[Data items]

================================

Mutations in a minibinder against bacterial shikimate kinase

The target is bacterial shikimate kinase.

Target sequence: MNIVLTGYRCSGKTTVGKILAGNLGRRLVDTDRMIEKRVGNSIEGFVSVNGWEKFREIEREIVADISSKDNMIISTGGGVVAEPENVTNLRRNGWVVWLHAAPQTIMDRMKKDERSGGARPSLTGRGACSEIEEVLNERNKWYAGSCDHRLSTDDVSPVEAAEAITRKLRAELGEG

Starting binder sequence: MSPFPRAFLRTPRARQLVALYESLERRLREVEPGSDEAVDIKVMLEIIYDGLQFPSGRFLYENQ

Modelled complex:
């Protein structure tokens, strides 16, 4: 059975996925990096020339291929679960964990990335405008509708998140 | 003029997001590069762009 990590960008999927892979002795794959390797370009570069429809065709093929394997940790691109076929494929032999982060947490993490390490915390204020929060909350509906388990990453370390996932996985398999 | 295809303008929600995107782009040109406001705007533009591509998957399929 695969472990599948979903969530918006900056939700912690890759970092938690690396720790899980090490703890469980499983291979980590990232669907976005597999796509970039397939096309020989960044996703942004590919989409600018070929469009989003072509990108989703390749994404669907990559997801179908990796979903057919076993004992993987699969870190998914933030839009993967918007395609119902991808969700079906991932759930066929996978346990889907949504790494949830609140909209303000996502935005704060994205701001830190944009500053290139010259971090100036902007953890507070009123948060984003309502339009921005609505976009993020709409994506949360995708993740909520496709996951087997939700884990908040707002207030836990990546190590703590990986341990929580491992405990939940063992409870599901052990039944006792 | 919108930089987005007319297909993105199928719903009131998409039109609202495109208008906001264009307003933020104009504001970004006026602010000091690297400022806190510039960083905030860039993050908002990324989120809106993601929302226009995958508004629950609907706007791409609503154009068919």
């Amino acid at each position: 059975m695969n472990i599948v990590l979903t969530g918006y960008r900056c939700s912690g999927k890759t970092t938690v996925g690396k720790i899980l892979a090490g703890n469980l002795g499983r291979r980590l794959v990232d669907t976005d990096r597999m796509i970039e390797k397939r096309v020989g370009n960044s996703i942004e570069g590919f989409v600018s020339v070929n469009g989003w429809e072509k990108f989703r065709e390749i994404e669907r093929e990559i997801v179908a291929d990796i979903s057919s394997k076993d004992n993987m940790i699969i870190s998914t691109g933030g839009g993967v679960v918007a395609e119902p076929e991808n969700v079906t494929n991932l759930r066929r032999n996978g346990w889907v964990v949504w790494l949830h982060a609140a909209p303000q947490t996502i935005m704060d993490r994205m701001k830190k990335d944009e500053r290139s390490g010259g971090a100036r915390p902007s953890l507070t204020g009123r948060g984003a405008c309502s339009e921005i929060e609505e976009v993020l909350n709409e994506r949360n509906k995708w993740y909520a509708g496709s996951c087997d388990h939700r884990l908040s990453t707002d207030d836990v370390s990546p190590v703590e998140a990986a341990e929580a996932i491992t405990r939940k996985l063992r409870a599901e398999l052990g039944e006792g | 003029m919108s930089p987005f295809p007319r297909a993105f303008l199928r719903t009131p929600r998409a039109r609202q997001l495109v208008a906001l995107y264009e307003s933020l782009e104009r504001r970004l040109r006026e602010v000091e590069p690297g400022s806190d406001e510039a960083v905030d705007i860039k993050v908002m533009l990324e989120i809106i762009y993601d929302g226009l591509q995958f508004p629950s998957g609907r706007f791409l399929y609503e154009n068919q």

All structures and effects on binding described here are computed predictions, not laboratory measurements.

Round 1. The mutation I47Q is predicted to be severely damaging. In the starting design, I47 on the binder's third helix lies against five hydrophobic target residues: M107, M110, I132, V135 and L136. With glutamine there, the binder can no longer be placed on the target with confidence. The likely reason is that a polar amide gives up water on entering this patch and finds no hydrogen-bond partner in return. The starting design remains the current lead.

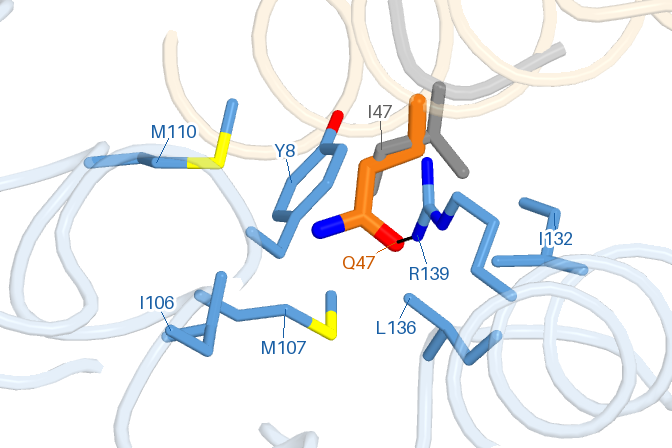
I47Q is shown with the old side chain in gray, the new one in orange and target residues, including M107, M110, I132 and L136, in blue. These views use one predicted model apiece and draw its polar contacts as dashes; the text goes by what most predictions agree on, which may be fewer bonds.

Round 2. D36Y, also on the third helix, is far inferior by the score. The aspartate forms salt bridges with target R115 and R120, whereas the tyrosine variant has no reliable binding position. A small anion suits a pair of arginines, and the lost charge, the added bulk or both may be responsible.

================================

## [About this task]
Return each line above where the word "kinase" shows up.

## [Answer section]
Mutations in a minibinder against bacterial shikimate kinase
The target is bacterial shikimate kinase.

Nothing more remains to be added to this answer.